Every line below that carries the word "computed" needs to be copied.

▶ [Records shown]:

= = =

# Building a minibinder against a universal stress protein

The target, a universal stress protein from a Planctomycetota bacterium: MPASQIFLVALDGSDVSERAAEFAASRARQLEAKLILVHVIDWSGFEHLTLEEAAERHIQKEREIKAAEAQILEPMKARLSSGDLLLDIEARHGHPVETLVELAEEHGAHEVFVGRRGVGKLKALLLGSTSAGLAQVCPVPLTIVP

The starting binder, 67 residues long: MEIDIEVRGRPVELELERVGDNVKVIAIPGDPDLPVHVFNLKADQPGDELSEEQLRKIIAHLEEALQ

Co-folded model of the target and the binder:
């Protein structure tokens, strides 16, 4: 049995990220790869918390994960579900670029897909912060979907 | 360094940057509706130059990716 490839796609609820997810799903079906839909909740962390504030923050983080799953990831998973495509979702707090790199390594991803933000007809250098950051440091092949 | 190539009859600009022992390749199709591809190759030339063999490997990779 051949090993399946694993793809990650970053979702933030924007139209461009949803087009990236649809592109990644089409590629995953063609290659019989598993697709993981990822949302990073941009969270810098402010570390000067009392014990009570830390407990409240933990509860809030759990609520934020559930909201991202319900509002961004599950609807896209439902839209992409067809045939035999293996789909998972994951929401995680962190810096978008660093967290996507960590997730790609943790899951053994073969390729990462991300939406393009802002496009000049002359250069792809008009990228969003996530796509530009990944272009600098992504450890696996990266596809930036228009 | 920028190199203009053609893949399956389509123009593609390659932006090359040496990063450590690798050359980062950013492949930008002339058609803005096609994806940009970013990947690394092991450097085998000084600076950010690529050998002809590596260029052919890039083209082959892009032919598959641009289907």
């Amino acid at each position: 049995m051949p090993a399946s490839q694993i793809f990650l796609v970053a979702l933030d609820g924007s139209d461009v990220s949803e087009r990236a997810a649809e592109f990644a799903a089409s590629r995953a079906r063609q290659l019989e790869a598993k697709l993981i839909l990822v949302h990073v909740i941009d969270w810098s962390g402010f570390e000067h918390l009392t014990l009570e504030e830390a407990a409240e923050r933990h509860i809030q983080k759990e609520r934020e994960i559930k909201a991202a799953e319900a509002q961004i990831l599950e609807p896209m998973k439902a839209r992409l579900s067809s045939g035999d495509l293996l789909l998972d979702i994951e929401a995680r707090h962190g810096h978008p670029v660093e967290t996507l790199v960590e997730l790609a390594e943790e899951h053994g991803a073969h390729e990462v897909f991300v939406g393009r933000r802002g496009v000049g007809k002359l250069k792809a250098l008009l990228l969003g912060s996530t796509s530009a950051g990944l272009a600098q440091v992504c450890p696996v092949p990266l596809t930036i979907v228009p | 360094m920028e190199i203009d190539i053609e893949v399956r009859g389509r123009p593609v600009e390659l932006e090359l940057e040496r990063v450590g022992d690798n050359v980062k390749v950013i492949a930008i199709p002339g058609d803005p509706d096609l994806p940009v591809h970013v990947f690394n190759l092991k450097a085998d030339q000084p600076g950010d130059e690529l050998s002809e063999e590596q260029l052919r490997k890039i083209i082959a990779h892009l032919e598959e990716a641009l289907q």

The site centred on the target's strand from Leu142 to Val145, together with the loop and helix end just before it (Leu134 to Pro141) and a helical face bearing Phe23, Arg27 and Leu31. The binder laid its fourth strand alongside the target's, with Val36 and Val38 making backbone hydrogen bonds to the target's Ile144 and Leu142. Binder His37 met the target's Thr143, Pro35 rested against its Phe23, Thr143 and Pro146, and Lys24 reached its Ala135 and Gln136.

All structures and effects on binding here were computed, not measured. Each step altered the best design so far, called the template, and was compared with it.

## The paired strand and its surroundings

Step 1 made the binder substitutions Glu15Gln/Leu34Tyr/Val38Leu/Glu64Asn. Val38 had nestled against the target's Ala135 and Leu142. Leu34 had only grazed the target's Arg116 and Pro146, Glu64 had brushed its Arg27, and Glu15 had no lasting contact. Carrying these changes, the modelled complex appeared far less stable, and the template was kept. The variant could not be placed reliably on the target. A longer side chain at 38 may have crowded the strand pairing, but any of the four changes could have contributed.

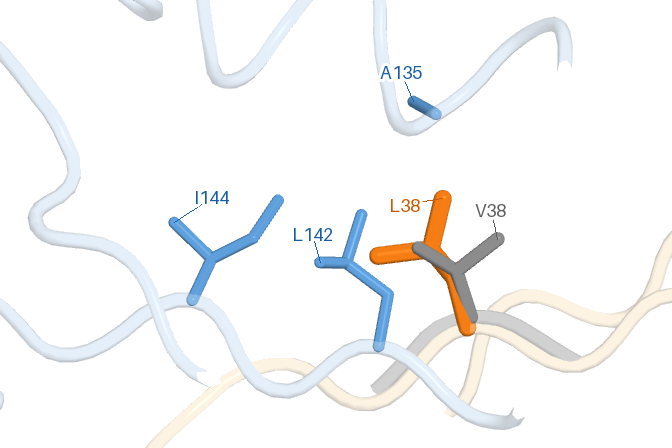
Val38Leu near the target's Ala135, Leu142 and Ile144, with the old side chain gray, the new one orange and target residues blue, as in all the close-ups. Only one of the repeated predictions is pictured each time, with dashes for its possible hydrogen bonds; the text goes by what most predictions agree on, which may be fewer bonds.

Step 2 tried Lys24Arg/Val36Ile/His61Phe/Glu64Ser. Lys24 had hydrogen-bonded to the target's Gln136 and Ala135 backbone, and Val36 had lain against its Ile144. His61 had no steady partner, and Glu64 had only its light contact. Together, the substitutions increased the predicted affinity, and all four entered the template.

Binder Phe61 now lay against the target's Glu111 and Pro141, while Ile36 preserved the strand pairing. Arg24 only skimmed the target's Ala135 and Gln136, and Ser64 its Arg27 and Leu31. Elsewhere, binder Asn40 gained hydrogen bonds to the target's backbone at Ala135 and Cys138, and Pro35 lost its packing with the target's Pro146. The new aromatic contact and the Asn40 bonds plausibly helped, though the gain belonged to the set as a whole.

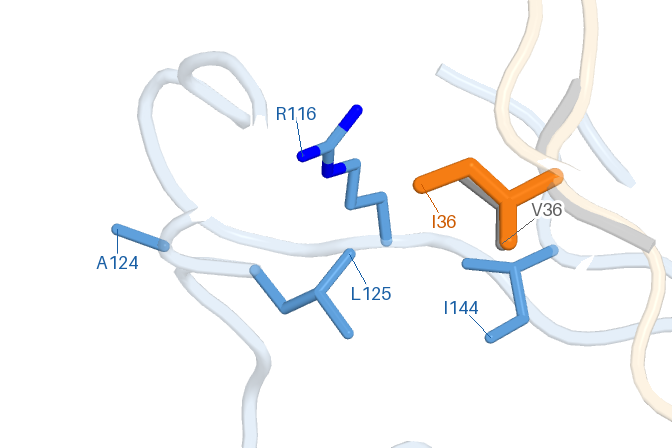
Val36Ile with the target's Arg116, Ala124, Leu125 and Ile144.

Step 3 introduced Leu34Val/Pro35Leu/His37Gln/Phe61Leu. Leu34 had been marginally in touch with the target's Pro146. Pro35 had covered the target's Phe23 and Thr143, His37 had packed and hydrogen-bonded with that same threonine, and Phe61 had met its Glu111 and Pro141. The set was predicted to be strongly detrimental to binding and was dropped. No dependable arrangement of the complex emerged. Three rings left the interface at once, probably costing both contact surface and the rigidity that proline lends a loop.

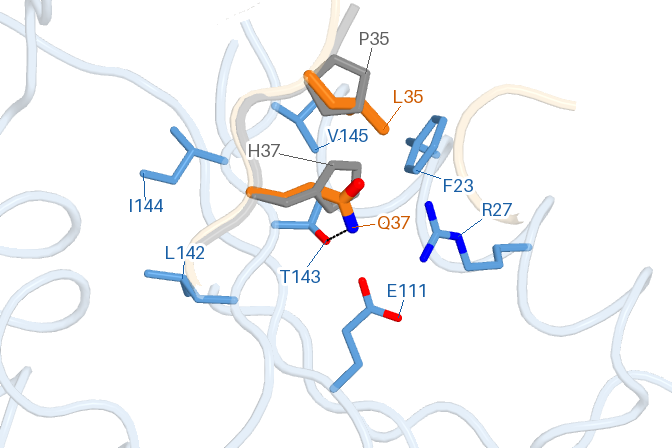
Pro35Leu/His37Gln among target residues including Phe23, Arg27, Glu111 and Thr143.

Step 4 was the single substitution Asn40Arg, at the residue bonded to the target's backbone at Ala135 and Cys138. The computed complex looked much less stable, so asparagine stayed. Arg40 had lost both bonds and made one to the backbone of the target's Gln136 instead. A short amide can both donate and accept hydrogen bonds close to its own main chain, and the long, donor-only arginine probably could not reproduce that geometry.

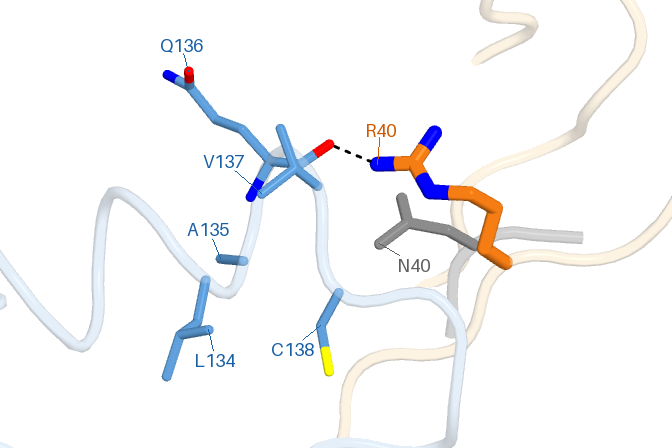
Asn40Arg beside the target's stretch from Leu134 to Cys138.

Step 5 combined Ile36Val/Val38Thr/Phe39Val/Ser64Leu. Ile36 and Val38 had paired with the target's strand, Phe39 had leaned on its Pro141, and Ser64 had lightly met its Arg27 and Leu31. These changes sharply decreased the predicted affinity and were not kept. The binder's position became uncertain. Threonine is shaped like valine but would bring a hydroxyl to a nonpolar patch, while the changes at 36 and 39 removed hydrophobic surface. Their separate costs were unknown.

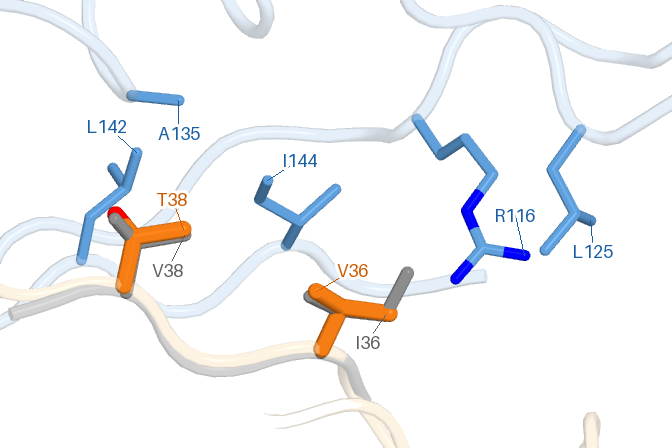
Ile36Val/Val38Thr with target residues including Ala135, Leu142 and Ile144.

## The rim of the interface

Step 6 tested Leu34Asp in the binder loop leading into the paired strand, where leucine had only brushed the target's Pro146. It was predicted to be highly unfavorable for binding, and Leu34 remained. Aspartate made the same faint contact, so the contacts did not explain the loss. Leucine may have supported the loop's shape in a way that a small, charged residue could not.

= = =

▶ [Result for this task]:
All structures and effects on binding here were computed, not measured. Each step altered the best design so far, called the template, and was compared with it.
Step 4 was the single substitution Asn40Arg, at the residue bonded to the target's backbone at Ala135 and Cys138. The computed complex looked much less stable, so asparagine stayed. Arg40 had lost both bonds and made one to the backbone of the target's Gln136 instead. A short amide can both donate and accept hydrogen bonds close to its own main chain, and the long, donor-only arginine probably could not reproduce that geometry.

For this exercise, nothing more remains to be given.